Data under study -
== Segment start ==

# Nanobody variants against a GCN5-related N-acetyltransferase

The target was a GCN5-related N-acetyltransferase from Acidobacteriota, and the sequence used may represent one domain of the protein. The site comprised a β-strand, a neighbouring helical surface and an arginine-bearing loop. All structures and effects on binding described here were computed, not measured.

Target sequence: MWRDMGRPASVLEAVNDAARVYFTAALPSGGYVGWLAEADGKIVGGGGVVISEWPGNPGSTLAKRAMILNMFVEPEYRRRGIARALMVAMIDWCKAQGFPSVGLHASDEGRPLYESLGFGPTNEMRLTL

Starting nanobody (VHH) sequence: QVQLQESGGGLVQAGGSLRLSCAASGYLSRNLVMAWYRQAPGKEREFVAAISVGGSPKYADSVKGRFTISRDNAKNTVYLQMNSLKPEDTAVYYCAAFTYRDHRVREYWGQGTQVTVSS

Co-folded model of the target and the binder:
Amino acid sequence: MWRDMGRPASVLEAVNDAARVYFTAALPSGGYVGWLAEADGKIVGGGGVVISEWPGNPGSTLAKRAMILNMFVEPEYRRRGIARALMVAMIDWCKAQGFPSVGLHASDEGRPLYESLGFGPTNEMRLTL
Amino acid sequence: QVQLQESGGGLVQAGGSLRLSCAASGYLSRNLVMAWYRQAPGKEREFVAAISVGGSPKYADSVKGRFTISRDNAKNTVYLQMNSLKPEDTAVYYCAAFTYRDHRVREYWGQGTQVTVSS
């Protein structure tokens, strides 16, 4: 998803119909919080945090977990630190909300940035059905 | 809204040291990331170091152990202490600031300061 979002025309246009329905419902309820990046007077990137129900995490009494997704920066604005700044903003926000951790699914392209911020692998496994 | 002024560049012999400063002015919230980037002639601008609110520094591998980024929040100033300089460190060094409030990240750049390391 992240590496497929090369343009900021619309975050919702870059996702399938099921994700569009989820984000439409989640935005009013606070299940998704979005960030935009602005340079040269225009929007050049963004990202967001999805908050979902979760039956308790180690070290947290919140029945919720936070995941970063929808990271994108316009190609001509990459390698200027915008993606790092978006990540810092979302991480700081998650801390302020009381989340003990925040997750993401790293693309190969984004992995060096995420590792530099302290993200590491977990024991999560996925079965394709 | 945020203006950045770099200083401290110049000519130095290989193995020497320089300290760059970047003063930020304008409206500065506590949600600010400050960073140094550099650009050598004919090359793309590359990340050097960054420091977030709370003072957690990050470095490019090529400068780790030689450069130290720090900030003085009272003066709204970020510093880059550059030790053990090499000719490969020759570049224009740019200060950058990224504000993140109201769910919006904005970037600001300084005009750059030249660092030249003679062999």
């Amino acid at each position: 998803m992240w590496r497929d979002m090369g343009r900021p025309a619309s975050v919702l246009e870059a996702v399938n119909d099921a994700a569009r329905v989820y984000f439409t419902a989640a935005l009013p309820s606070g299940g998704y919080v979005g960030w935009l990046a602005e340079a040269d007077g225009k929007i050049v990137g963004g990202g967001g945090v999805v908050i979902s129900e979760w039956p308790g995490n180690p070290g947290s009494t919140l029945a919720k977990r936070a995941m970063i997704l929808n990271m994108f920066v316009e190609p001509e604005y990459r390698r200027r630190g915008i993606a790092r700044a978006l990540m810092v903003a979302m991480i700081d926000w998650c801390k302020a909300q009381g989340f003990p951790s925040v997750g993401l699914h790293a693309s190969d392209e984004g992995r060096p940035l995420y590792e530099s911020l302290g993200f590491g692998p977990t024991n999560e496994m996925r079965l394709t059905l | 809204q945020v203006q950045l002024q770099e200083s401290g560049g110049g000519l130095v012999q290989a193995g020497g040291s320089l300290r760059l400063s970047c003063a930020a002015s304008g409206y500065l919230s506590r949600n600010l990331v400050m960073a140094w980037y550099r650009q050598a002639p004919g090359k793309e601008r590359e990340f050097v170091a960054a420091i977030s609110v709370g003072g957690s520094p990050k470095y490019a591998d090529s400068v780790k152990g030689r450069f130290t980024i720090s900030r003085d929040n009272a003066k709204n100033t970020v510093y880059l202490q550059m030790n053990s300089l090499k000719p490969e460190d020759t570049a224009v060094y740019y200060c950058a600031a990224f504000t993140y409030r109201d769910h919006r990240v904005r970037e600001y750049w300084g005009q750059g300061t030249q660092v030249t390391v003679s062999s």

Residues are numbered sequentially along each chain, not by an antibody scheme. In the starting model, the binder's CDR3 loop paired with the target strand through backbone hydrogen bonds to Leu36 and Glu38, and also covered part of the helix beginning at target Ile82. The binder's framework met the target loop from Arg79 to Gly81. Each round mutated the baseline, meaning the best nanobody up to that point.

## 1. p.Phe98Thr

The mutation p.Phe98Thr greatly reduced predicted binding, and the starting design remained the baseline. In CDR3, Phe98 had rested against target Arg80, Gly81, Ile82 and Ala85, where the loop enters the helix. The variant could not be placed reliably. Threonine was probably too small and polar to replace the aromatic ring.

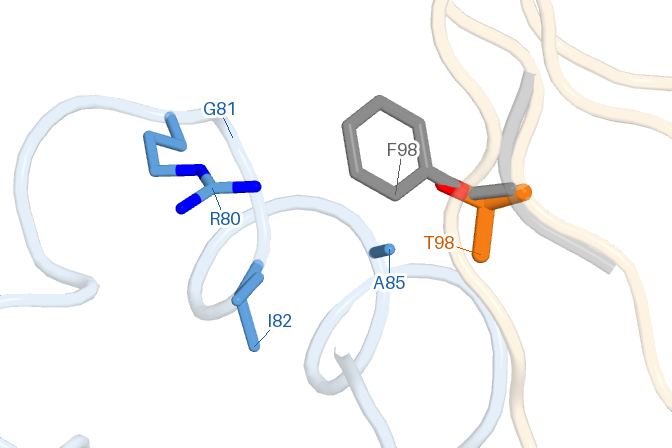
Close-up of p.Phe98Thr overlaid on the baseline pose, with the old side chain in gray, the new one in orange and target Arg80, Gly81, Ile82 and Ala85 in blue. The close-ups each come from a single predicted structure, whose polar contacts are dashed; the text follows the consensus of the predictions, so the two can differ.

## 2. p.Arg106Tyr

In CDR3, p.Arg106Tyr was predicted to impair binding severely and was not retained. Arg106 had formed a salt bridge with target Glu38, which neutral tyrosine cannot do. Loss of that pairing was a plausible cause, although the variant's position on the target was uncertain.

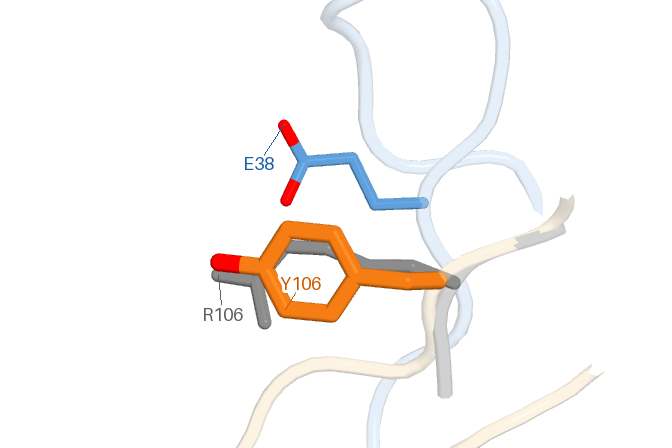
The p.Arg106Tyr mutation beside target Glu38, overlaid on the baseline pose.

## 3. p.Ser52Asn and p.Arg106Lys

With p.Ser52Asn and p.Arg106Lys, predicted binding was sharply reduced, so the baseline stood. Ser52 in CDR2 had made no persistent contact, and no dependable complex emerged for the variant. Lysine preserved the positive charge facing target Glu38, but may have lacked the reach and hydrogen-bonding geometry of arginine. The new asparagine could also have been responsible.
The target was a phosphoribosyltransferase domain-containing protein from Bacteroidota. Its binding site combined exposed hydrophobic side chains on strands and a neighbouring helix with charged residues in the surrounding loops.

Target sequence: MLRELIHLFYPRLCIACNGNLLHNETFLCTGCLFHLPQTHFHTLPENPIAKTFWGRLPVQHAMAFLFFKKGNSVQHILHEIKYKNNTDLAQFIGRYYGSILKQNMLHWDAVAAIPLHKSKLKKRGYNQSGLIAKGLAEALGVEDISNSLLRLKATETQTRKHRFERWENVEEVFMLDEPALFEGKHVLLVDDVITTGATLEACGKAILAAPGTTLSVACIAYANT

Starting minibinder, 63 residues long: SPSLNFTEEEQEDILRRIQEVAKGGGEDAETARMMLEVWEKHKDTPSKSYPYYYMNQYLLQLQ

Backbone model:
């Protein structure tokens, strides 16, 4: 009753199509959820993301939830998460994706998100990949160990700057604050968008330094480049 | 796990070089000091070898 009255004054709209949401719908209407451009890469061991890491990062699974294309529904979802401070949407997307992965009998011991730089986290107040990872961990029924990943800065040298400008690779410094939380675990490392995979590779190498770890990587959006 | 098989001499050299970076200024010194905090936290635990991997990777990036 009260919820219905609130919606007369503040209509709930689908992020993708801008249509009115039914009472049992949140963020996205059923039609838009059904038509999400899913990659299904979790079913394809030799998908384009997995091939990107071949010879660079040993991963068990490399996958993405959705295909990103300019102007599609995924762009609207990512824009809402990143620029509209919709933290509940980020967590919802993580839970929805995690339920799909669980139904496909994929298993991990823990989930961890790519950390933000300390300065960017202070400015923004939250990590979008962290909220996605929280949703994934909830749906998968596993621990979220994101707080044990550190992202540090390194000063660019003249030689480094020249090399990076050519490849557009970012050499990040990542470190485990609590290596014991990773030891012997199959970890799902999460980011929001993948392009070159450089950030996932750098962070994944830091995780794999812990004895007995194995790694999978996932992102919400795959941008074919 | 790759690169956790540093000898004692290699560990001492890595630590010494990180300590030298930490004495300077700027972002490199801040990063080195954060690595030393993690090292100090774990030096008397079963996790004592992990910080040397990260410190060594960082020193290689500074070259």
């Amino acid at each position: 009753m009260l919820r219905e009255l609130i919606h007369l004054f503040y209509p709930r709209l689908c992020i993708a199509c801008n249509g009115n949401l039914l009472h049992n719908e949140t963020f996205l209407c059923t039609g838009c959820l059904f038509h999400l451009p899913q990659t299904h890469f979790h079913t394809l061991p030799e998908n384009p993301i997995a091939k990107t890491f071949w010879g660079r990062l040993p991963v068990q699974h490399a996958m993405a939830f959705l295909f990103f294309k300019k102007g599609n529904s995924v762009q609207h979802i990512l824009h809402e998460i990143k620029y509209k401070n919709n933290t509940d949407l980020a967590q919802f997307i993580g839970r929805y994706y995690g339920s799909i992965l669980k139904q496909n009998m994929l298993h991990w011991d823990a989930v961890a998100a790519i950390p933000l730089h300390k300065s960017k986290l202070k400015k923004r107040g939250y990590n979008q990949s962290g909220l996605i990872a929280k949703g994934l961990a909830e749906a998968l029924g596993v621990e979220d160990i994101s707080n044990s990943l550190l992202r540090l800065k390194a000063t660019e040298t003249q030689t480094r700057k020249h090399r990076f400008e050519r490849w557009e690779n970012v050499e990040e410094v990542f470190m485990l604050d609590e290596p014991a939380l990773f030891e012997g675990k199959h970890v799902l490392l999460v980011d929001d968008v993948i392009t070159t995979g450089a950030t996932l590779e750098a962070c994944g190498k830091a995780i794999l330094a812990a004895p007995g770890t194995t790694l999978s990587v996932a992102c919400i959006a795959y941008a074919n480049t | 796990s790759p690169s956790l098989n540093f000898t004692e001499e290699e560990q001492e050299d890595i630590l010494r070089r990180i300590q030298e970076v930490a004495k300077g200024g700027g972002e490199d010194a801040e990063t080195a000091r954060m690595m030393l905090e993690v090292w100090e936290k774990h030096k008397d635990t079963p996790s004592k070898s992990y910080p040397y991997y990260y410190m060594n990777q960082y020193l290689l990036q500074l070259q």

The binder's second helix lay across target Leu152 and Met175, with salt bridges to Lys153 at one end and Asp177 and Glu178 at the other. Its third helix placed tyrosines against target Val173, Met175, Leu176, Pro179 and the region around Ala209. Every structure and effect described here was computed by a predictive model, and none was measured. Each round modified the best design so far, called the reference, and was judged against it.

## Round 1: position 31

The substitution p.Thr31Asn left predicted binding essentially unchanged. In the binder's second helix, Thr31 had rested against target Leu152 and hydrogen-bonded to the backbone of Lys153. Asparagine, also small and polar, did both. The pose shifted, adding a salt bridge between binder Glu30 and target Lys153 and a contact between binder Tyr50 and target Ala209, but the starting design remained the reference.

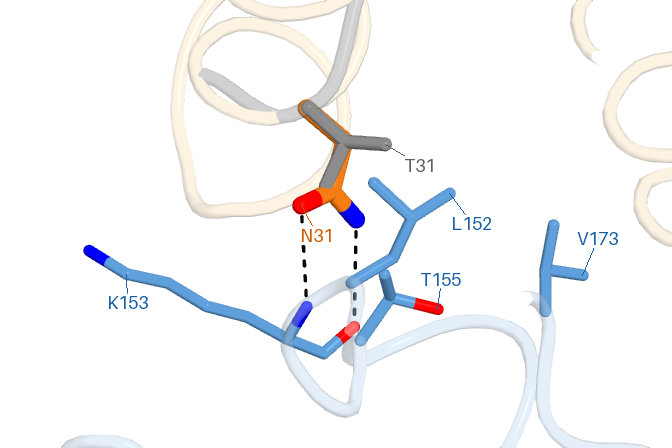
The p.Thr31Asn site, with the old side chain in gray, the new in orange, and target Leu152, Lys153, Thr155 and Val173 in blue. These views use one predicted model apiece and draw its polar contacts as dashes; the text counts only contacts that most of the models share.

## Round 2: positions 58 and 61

== Segment end ==

Task statement - Write out every line of the entries that holds the word "QVQLQESGGGLVQAGGSLRLSCAASGYLSRNLVMAWYRQAPGKEREFVAAISVGGSPKYADSVKGRFTISRDNAKNTVYLQMNSLKPEDTAVYYCAAFTYRDHRVREYWGQGTQVTVSS".

Solution -
Starting nanobody (VHH) sequence: QVQLQESGGGLVQAGGSLRLSCAASGYLSRNLVMAWYRQAPGKEREFVAAISVGGSPKYADSVKGRFTISRDNAKNTVYLQMNSLKPEDTAVYYCAAFTYRDHRVREYWGQGTQVTVSS
Amino acid sequence: QVQLQESGGGLVQAGGSLRLSCAASGYLSRNLVMAWYRQAPGKEREFVAAISVGGSPKYADSVKGRFTISRDNAKNTVYLQMNSLKPEDTAVYYCAAFTYRDHRVREYWGQGTQVTVSS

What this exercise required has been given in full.